Truus pulled out her gun and announced to the patrons: “Gentlemen, your attention please, we’re coming in now, but when the Germans come we’ve been here all afternoon. If you do not behave the way we want you to, and we’re on our way to heaven, we will take a few of you with us. We do not intend to just give up.”
They ordered drinks to get alcohol on their breath and pretended to be drunk when the German soldiers arrived. When an officer came in Truus threw her arms around his neck shouting, “Ha Heinz, come here!” She kept annoying him until the Germans left in disgust.

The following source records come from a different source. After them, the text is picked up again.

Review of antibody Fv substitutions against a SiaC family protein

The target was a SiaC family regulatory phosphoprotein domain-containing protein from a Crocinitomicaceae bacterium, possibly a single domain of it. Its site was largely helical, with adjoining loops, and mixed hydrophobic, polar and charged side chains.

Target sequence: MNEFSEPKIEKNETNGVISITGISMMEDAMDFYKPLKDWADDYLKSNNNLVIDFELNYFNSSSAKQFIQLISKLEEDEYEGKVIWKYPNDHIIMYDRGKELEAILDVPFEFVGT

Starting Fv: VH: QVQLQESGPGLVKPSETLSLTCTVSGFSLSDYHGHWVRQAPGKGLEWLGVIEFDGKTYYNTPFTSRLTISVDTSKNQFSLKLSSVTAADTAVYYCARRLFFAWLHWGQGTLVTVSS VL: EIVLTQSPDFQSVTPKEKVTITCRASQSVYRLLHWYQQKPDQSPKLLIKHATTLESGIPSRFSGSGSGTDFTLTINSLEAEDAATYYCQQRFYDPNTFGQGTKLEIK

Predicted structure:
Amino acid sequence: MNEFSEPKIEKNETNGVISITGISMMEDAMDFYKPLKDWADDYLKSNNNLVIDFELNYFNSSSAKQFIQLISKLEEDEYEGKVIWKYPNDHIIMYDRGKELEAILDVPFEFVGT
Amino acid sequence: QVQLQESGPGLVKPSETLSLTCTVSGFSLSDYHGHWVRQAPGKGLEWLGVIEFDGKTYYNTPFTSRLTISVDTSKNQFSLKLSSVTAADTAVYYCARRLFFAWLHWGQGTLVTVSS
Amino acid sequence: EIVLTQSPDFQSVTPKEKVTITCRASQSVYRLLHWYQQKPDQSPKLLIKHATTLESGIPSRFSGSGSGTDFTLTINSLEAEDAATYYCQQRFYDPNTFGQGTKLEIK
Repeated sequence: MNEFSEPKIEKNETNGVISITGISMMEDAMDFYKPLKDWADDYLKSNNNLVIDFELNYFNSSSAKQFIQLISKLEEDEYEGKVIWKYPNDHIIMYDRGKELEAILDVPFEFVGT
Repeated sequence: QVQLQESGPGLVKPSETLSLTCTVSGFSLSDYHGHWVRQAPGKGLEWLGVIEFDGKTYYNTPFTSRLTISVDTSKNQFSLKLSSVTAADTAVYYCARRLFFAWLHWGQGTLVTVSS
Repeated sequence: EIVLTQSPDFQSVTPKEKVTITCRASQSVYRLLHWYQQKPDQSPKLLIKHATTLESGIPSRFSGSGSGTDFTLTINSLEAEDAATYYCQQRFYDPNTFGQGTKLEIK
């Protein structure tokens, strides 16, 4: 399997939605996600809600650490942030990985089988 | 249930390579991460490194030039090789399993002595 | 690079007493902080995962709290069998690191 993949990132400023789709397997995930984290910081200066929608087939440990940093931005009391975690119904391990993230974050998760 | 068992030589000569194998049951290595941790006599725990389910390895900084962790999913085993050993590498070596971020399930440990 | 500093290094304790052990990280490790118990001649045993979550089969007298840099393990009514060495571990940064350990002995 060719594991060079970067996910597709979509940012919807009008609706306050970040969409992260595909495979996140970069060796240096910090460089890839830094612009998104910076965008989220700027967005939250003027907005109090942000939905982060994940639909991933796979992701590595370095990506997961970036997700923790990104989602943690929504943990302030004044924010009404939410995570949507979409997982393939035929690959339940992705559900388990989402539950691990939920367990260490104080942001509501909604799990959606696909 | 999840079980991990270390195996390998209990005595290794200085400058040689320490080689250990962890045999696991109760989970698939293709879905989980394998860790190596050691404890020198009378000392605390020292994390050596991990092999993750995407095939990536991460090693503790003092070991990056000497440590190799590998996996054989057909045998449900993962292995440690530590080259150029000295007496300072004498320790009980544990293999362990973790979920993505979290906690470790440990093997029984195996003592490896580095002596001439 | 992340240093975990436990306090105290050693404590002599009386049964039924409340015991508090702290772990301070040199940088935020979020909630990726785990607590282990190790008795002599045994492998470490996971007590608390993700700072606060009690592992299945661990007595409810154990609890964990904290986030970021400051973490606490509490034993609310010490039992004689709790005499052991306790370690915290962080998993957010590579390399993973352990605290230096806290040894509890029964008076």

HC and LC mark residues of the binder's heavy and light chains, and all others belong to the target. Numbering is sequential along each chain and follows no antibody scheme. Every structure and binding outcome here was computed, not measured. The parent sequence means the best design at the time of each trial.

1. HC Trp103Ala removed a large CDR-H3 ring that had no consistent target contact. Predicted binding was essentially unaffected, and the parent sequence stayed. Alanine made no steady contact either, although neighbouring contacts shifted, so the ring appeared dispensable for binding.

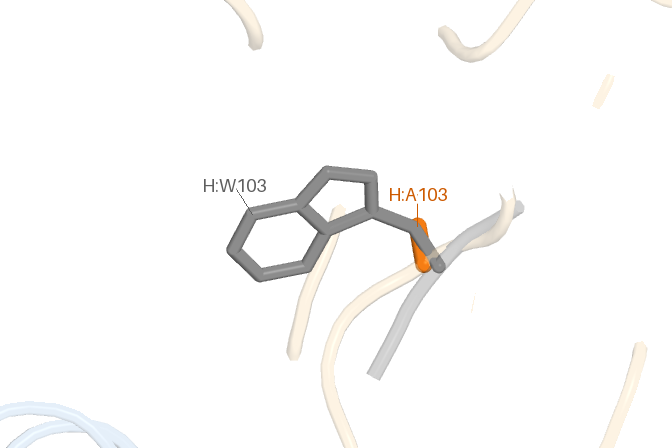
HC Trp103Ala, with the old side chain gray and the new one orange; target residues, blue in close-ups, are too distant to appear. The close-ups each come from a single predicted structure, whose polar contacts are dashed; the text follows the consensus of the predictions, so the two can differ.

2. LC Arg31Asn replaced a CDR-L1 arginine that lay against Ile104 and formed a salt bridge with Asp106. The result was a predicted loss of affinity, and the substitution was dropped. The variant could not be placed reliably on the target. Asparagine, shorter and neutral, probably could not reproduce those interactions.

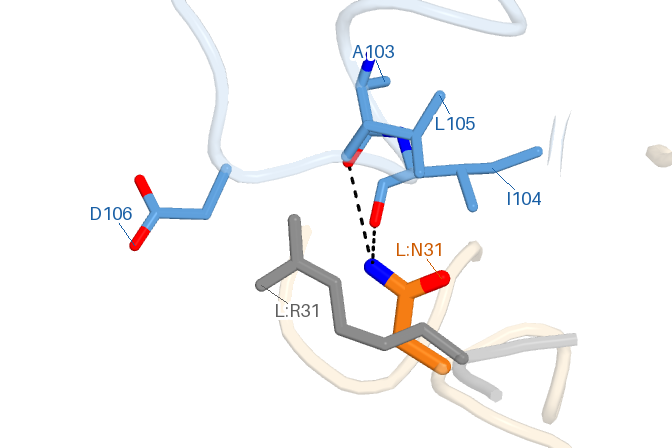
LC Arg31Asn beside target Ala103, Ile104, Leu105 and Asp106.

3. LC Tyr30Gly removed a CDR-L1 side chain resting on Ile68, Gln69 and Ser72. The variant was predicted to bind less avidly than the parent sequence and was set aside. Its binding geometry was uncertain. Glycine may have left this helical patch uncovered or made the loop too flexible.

On March 21, 1945 Schaft was arrested at a Nazi checkpoint, caught while transporting underground publications. Her captors realised quickly that she was the red-haired assassin they had been chasing.
She was tortured but never divulged information, though she did admit to assassinations that she had performed, thus saving the lives of hostages the Germans had taken in reprisal.
On April 17, three weeks before Liberation, she was taken to her execution ground in the sand dunes outside Haarlem, where hundreds of Resistance fighters were buried. Her murderers were a German soldier and Dutch police collaborator.
Their first shot missed her head but hit her ear. “Idiot,” Schaft shouted. “I shoot better.” The next shots ended her life.
In late 1945 all the Resistance fighters’ bodies were reburied in a national memorial cemetery. Schaft is the only woman buried there.
Following WWII, the Dutch Communist youth would commemorate Schaft on the anniversary of her reburial. However, in 1951, that commemoration was banned and police with armoured cars prevented the march.
Holland, like West Germany did not fully de-Nazify following the war and many collaborators and ex-NSB members remained in important positions. They fanned an anti-Communist repressive wave through the 1950s.
However, since 1996 commemorations and an annual lecture in Schaft’s honour have been organised by the National Hannie Schaft Foundation, established by Truus and Freddie Oversteegen. Sophie Poldermans, the author of this gripping biography is a leading figure in that foundation.